* _REQUIRED WORK_
Take nothing but the lines from the one with "S30R+W53F+I58Q+E103D+Y106H makes for" through the one with "Once G102D+D103N is" in the entries below, both ends kept, and return them exactly with pictures left out.

[Stored items]
^^^^^^^^^^^^^^^^

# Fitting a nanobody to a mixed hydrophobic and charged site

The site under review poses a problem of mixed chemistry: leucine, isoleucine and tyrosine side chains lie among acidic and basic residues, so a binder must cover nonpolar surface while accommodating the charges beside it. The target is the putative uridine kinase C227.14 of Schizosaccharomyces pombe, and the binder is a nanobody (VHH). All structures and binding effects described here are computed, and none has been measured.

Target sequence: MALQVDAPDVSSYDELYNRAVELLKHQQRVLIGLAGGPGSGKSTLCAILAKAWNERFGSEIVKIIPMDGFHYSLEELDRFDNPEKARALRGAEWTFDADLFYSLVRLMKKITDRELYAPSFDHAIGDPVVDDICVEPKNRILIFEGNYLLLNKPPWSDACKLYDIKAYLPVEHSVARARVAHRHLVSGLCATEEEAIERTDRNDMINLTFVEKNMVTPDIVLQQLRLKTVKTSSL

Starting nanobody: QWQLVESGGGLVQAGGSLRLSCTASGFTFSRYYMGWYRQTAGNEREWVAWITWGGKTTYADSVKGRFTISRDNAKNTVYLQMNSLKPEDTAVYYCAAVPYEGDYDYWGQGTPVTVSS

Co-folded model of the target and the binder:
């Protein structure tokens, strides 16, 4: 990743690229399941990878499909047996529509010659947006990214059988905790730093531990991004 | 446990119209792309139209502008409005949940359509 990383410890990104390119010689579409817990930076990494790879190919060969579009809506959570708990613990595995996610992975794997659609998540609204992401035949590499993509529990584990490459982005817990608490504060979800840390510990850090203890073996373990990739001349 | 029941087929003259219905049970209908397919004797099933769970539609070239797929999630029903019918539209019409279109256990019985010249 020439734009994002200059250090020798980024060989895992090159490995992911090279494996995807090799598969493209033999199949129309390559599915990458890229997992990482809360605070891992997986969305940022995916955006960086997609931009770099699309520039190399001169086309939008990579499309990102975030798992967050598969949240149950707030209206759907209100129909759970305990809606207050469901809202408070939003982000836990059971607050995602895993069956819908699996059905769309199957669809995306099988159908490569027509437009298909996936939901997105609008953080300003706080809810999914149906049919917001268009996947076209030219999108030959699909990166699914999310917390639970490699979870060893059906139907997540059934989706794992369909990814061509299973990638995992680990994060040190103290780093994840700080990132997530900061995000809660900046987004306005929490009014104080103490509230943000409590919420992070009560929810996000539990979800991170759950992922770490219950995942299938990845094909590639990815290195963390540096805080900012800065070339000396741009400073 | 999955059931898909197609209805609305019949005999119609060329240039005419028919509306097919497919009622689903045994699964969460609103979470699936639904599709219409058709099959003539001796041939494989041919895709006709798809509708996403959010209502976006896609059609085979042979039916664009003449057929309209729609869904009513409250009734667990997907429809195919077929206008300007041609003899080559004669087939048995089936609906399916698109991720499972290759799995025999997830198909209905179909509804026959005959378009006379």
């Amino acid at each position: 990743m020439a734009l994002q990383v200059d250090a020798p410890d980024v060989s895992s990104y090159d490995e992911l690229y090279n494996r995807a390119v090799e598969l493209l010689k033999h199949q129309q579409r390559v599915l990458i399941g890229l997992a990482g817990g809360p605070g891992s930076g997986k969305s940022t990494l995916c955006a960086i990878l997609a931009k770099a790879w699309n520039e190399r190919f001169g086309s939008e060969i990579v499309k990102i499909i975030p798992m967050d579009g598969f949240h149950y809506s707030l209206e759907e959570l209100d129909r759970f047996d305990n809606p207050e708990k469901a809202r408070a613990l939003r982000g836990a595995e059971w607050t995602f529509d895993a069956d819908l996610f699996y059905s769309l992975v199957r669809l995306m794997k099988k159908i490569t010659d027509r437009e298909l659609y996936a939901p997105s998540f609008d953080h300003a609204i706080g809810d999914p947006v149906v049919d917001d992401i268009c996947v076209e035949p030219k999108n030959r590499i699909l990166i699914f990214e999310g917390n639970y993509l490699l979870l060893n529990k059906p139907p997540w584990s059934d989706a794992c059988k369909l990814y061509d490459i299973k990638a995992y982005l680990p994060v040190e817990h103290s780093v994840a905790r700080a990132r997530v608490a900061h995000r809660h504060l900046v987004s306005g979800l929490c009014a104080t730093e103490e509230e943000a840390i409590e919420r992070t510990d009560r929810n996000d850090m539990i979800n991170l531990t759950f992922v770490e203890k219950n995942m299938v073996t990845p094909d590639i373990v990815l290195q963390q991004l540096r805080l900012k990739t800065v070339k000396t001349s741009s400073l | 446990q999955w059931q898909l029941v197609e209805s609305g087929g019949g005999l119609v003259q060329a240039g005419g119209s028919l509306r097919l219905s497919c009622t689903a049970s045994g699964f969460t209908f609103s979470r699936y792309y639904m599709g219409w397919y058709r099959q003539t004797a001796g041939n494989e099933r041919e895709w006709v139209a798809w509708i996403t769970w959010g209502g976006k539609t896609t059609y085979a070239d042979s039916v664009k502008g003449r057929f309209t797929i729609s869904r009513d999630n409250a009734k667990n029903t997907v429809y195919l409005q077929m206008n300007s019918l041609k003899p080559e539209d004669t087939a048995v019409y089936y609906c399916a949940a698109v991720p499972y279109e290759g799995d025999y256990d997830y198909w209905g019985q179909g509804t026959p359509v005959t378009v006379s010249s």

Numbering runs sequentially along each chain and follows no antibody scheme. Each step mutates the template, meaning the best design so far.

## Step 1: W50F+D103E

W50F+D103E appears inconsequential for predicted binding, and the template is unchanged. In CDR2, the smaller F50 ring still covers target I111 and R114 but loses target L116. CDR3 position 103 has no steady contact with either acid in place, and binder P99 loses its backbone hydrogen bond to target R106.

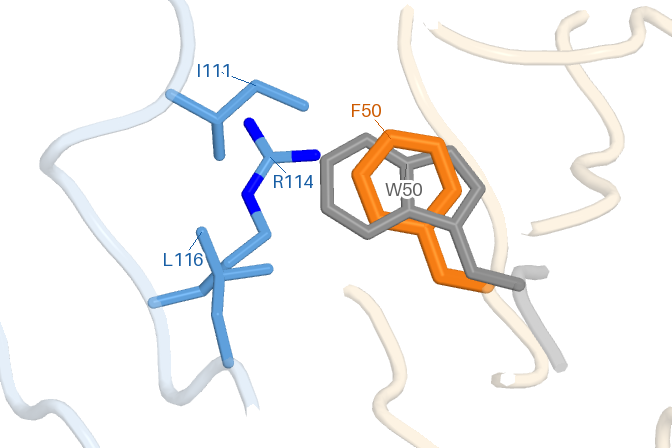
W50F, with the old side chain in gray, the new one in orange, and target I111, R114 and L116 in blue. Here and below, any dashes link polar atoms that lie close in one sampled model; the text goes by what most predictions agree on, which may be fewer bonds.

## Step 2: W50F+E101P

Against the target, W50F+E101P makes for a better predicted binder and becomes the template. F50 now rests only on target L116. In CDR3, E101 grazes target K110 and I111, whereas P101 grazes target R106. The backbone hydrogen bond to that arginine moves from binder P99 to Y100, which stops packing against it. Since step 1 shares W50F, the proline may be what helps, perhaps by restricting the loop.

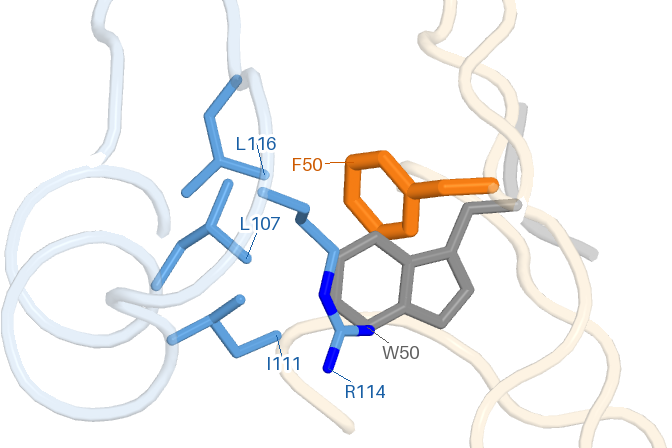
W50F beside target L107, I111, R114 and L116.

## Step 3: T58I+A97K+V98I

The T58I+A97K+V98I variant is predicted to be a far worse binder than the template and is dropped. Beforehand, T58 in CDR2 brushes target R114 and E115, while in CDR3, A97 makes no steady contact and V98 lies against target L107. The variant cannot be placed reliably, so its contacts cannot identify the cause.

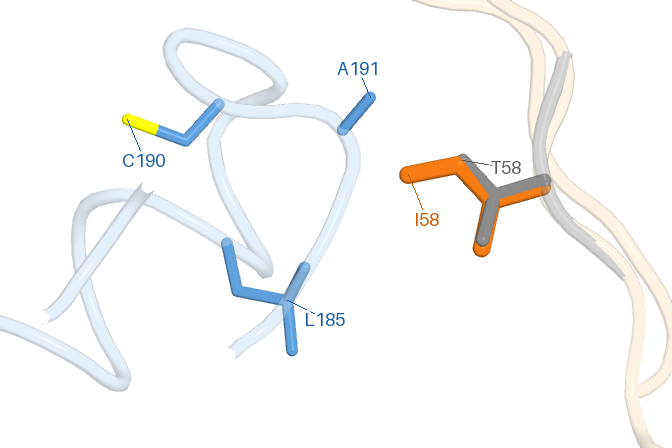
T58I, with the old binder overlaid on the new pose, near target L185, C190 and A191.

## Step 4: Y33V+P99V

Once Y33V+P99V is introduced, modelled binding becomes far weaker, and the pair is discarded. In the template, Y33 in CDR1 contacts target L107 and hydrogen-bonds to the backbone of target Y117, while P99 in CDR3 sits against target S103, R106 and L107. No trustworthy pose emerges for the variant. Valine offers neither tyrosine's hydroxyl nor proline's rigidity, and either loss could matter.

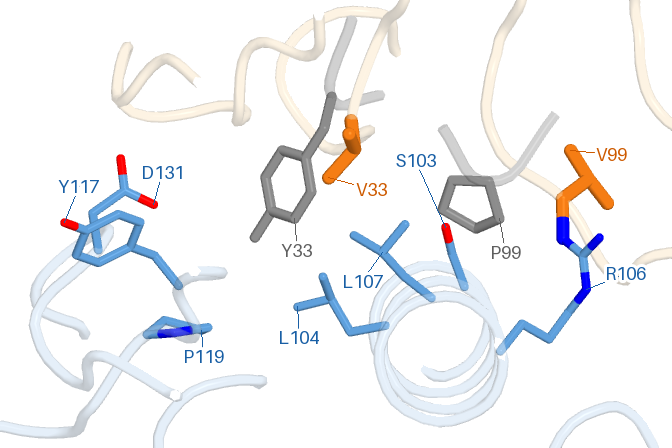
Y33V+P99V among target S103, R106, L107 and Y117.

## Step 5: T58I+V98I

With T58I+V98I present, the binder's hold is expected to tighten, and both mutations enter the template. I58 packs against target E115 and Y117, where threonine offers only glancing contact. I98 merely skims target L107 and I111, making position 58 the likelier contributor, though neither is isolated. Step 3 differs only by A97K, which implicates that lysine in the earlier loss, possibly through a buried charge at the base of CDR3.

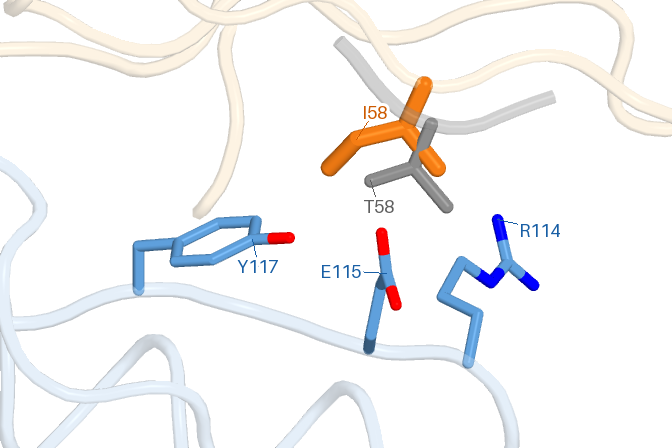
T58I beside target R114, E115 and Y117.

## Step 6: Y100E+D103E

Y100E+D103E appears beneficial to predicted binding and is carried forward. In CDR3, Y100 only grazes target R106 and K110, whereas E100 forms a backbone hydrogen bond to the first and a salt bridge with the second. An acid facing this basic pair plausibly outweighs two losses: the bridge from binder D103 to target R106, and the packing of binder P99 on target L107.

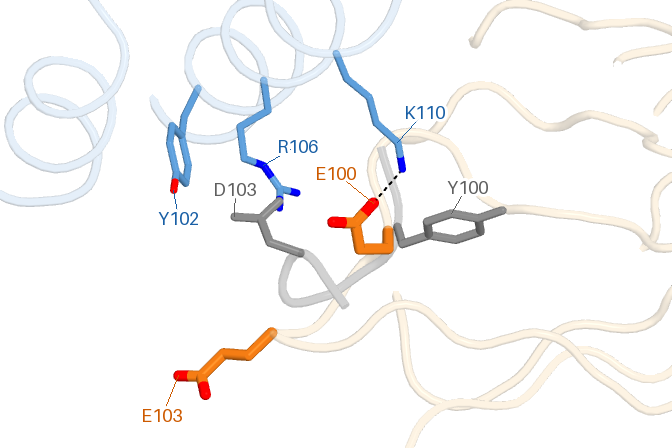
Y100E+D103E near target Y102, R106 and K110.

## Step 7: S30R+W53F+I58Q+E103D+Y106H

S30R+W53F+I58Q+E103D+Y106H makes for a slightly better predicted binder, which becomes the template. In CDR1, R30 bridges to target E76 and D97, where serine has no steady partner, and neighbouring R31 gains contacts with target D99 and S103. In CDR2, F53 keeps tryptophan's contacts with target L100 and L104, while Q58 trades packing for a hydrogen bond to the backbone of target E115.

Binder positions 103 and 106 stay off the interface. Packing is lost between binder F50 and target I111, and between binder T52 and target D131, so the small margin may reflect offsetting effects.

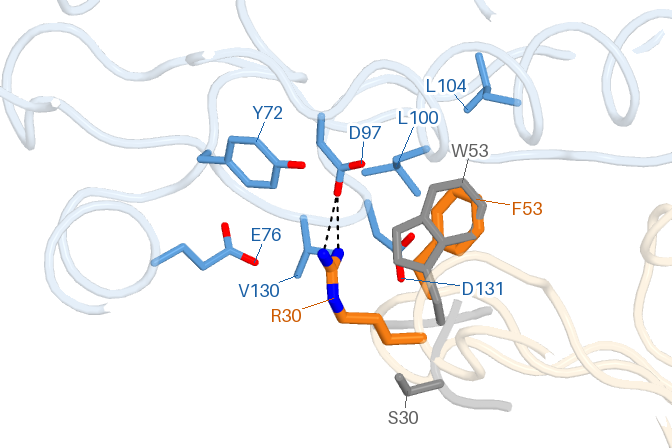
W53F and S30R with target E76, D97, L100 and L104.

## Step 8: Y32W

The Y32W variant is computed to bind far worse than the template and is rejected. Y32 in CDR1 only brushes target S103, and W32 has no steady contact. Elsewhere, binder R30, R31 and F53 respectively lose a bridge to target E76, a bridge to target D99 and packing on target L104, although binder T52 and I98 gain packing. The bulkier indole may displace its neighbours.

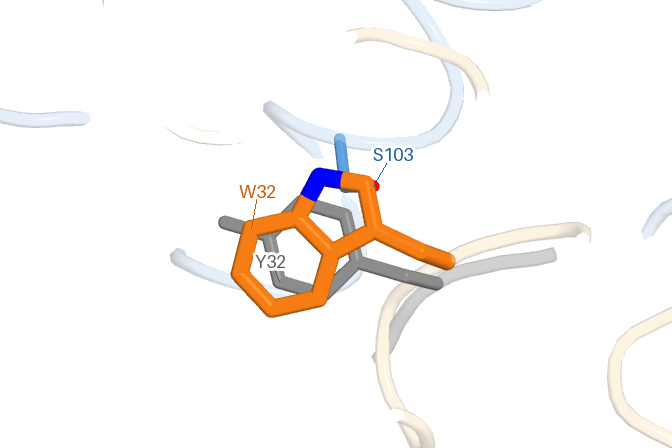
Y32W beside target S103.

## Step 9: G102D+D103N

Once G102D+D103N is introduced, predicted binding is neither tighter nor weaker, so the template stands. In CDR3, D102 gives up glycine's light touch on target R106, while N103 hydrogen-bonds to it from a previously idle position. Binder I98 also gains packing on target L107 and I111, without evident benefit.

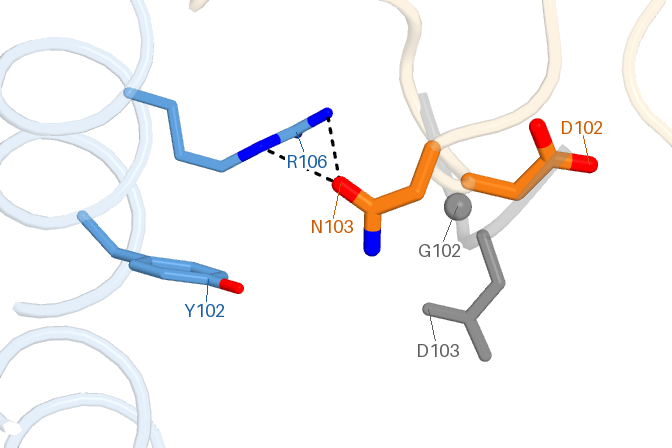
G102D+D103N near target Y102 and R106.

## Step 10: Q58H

^^^^^^^^^^^^^^^^

* _EXPECTED ANSWER_
S30R+W53F+I58Q+E103D+Y106H makes for a slightly better predicted binder, which becomes the template. In CDR1, R30 bridges to target E76 and D97, where serine has no steady partner, and neighbouring R31 gains contacts with target D99 and S103. In CDR2, F53 keeps tryptophan's contacts with target L100 and L104, while Q58 trades packing for a hydrogen bond to the backbone of target E115.

Binder positions 103 and 106 stay off the interface. Packing is lost between binder F50 and target I111, and between binder T52 and target D131, so the small margin may reflect offsetting effects.

W53F and S30R with target E76, D97, L100 and L104.

## Step 8: Y32W

The Y32W variant is computed to bind far worse than the template and is rejected. Y32 in CDR1 only brushes target S103, and W32 has no steady contact. Elsewhere, binder R30, R31 and F53 respectively lose a bridge to target E76, a bridge to target D99 and packing on target L104, although binder T52 and I98 gain packing. The bulkier indole may displace its neighbours.

Y32W beside target S103.

## Step 9: G102D+D103N

Once G102D+D103N is introduced, predicted binding is neither tighter nor weaker, so the template stands. In CDR3, D102 gives up glycine's light touch on target R106, while N103 hydrogen-bonds to it from a previously idle position. Binder I98 also gains packing on target L107 and I111, without evident benefit.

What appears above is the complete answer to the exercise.